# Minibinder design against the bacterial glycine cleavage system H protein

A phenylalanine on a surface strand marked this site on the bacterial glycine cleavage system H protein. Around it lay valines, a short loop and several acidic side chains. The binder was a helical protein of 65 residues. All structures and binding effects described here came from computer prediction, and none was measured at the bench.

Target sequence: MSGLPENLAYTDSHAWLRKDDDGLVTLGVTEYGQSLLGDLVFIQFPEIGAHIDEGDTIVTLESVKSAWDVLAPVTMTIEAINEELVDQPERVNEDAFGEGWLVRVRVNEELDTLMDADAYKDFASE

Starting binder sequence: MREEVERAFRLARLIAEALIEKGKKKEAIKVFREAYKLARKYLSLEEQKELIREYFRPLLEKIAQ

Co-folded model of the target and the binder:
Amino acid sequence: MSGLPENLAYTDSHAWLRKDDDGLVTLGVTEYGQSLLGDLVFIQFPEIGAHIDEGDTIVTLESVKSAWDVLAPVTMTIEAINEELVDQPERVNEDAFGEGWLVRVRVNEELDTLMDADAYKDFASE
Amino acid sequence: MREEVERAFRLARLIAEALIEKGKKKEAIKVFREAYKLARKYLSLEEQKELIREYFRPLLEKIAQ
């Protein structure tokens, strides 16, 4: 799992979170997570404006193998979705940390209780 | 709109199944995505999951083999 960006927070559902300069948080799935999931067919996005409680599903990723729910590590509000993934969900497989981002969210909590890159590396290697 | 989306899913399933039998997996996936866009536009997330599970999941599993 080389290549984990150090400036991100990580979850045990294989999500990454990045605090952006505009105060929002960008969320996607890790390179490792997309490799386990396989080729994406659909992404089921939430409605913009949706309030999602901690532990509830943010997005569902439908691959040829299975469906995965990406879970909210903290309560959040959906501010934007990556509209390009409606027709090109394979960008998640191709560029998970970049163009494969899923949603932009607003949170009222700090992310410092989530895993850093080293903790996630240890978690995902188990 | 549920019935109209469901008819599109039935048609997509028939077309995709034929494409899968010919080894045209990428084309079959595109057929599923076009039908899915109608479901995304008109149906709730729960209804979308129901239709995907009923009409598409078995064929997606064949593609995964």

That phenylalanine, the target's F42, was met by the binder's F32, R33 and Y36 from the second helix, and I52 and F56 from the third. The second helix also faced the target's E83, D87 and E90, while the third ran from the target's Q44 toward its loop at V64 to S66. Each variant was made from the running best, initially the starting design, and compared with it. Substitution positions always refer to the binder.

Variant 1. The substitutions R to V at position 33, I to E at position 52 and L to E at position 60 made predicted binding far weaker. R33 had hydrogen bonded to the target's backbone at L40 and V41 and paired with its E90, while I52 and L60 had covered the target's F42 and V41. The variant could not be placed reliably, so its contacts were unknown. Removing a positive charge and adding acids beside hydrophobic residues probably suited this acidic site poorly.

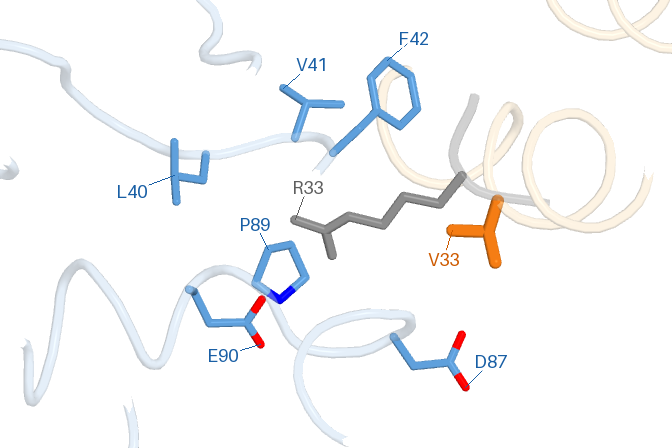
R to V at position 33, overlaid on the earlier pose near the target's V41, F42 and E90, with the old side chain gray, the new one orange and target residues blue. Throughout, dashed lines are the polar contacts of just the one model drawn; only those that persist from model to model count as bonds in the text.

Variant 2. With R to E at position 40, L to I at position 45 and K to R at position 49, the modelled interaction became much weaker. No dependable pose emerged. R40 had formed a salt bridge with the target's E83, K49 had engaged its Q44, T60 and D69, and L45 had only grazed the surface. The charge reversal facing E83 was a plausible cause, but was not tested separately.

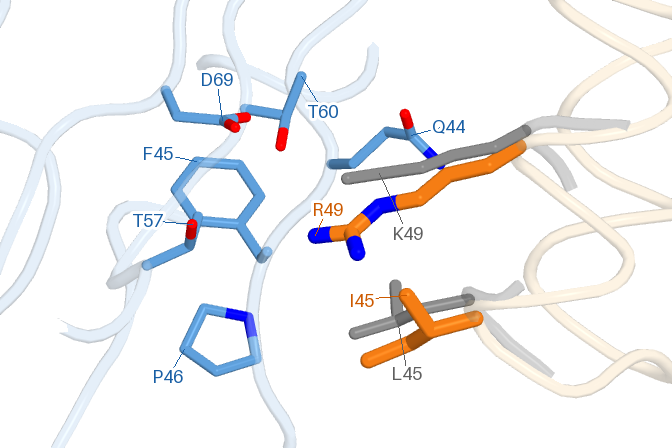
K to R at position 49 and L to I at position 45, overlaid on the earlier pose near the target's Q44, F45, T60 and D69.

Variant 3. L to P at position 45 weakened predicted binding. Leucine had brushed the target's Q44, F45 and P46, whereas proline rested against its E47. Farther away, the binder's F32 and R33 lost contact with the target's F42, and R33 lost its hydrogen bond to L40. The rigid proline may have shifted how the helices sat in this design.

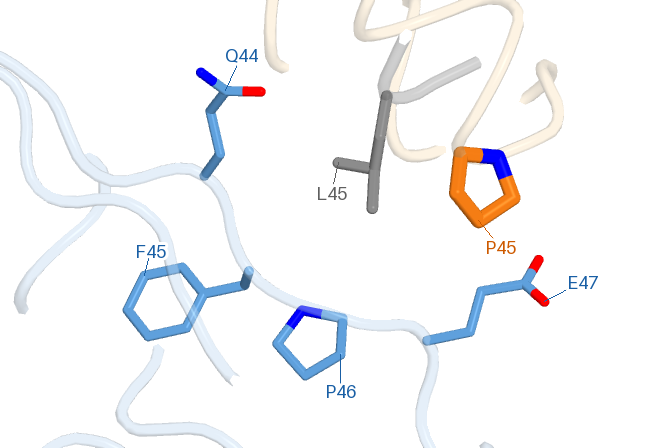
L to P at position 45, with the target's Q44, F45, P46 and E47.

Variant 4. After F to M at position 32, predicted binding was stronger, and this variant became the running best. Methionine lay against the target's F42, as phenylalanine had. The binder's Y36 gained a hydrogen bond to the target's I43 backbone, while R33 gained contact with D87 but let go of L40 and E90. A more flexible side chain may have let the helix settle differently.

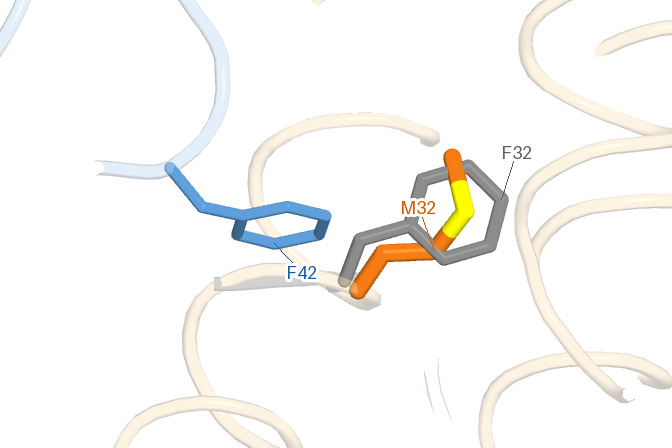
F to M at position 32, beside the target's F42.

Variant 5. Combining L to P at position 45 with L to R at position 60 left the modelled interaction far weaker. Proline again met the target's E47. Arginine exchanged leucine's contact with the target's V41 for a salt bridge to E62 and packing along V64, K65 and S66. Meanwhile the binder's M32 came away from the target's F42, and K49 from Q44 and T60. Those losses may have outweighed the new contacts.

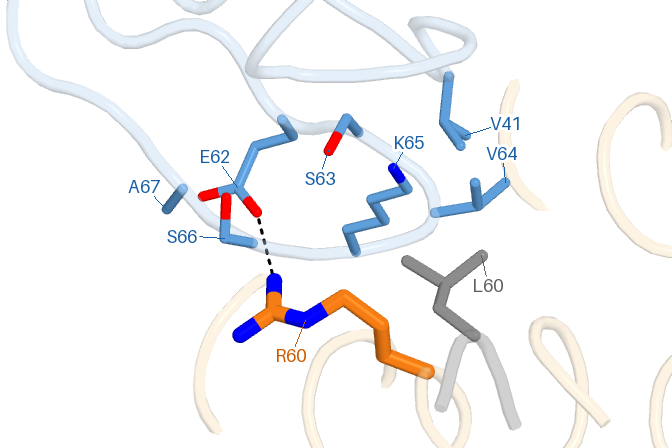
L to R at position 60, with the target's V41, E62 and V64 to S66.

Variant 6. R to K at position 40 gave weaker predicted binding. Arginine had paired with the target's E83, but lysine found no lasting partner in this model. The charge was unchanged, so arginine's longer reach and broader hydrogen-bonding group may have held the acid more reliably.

**The problem:** Set down word for word every line from the one containing "F to M at position 32, beside" through the last line of the records above, both ends included. Leave out the pictures.

**Answer section:**
F to M at position 32, beside the target's F42.

Variant 5. Combining L to P at position 45 with L to R at position 60 left the modelled interaction far weaker. Proline again met the target's E47. Arginine exchanged leucine's contact with the target's V41 for a salt bridge to E62 and packing along V64, K65 and S66. Meanwhile the binder's M32 came away from the target's F42, and K49 from Q44 and T60. Those losses may have outweighed the new contacts.

L to R at position 60, with the target's V41, E62 and V64 to S66.

Variant 6. R to K at position 40 gave weaker predicted binding. Arginine had paired with the target's E83, but lysine found no lasting partner in this model. The charge was unchanged, so arginine's longer reach and broader hydrogen-bonding group may have held the acid more reliably.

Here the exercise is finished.